A06:2025 - Insecure Design

Risk

High: Trust violations enable session poisoning (storing attacker-controlled data in session), privilege escalation (manipulating stored roles), cache poisoning, bypassing security checks, and violating security assumptions throughout application.

Remediation Steps

Core principle: Treat trust boundaries explicitly; never let data cross boundaries without validation, authorization, and least privilege.

Locate Trust Boundary Violations

When reviewing security scan results:

  • Examine data_paths: Identify where untrusted data crosses into trusted context
  • Find trust boundaries: Session storage, caches, internal objects, security contexts
  • Check for validation: Look for missing validation before storing in trusted contexts
  • Identify trust assumptions: Code that assumes session/cache data is safe
  • Assess impact: Can attacker control session variables, roles, or security decisions

Common trust boundaries:

  • HTTP request → Session storage
  • User input → Application cache
  • External data → Internal security context
  • Untrusted parameters → Authorization decisions

Validate Before Crossing Trust Boundary (Primary Defense)

# WRONG - storing untrusted data directly in session
@app.route('/set_preference')
def set_pref():
    pref = request.args.get('pref')
    session['user_pref'] = pref  # Trust violation!
    # Attacker can set: ?pref=<script>alert(1)</script>

# CORRECT - validate before storing in trusted context
ALLOWED_PREFS = ['light', 'dark', 'auto']

@app.route('/set_preference')
def set_pref():
    pref = request.args.get('pref')

    # Validate against allowlist
    if pref not in ALLOWED_PREFS:
        abort(400, "Invalid preference")

    # Now safe to store in session
    session['user_pref'] = pref  # Trusted after validation

Why this works: Validating data before crossing the trust boundary ensures only known-good values enter trusted contexts.
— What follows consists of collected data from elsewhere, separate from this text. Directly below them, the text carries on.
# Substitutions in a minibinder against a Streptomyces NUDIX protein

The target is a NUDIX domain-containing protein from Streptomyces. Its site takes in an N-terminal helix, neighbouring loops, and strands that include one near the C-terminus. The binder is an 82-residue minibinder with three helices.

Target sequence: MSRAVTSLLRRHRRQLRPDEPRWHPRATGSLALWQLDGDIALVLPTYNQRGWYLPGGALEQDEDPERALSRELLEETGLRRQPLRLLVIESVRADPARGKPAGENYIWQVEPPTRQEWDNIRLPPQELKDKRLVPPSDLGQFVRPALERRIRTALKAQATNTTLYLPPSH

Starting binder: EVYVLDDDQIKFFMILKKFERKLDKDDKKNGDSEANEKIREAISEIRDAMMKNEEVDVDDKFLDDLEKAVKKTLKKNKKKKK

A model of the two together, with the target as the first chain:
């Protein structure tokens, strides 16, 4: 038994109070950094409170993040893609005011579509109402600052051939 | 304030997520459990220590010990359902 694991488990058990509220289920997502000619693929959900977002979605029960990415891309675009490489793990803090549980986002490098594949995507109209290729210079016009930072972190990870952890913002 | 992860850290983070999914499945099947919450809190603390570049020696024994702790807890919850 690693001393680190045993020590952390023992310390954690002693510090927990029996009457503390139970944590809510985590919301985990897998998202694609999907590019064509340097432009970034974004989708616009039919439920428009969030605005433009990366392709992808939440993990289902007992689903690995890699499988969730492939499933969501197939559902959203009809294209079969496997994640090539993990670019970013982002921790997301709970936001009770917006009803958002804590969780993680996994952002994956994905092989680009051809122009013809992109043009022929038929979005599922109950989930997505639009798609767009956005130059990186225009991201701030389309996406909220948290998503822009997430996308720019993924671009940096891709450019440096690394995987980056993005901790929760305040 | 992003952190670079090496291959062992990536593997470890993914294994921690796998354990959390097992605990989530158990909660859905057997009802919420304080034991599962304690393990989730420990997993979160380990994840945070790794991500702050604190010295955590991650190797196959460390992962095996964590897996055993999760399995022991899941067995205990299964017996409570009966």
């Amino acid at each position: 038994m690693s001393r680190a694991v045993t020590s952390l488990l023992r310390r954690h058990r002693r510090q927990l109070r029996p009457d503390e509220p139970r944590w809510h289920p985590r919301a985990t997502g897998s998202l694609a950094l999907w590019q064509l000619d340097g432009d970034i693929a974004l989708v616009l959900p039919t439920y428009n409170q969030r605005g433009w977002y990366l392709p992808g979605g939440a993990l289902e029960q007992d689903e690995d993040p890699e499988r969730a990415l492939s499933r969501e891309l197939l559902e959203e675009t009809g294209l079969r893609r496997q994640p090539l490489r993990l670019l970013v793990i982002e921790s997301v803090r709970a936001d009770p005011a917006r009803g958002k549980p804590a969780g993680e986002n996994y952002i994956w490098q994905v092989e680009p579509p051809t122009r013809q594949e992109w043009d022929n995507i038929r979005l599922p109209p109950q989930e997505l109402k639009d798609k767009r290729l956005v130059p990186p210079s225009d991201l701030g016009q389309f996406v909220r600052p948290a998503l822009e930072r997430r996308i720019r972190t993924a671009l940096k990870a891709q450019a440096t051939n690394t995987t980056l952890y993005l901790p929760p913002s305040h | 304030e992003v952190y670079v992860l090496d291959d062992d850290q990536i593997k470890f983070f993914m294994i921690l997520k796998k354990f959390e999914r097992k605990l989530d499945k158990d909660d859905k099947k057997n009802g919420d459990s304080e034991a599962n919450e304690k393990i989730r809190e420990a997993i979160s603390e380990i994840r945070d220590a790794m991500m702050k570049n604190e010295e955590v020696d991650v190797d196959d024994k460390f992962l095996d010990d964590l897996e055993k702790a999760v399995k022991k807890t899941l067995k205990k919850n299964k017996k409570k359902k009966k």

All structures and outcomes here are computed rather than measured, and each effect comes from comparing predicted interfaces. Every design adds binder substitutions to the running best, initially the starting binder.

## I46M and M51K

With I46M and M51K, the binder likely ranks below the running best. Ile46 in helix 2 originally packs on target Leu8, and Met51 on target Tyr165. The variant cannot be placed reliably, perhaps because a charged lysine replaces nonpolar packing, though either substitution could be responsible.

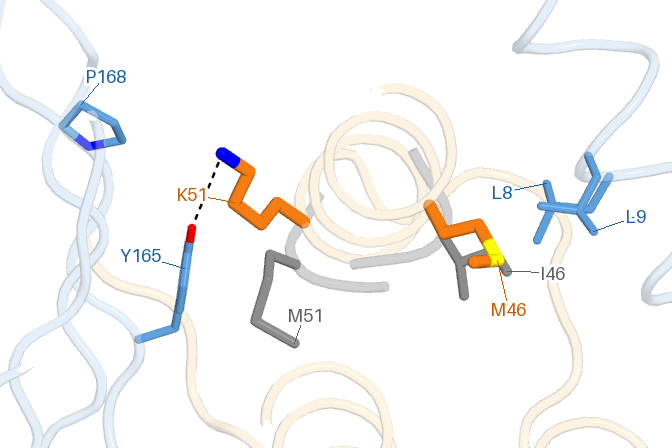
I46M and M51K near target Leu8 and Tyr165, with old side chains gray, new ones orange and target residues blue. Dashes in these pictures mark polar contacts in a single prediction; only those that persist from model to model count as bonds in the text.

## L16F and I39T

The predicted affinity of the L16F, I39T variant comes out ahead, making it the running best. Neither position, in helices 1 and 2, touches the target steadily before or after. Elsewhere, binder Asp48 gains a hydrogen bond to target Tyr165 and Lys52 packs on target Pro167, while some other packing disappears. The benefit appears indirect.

Allowlisting is the strongest validation approach.

Validation strategies:

  • Use allowlists for enumerated values
  • Type validation and conversion
  • Length and format checks
  • Sanitization for display data
  • Never trust user input implicitly

Never Store Untrusted Data in Session Without Validation

// WRONG - session poisoning vulnerability
HttpSession session = request.getSession();
String userInput = request.getParameter("data");
session.setAttribute("userData", userInput);  // Violation!

String role = request.getParameter("role");
session.setAttribute("role", role);  // Privilege escalation!

// CORRECT - only store validated/sanitized data
String userInput = request.getParameter("data");

// Validate and sanitize
String sanitized = SecurityUtils.sanitizeInput(userInput);
if (!SecurityUtils.isValid(sanitized, MAX_LENGTH)) {
    throw new ValidationException("Invalid input");
}

// Safe to store after validation
session.setAttribute("userData", sanitized);

// For security-critical data, NEVER accept from user
// Get role from database based on authenticated user ID
User user = userService.getAuthenticatedUser();
session.setAttribute("role", user.getRole());  // From trusted source

Session security rules:

  • Never store user-provided roles/permissions
  • Validate all user input before session storage
  • Separate display preferences from security decisions
  • Re-validate session data when making security decisions

Separate Trusted and Untrusted Data Structures

class UserContext:
    def __init__(self, user_id, role):
        # TRUSTED - from authentication/database
        self._user_id = user_id  # Private, not settable
        self._role = role  # Private, not settable
        self._authenticated_at = datetime.now()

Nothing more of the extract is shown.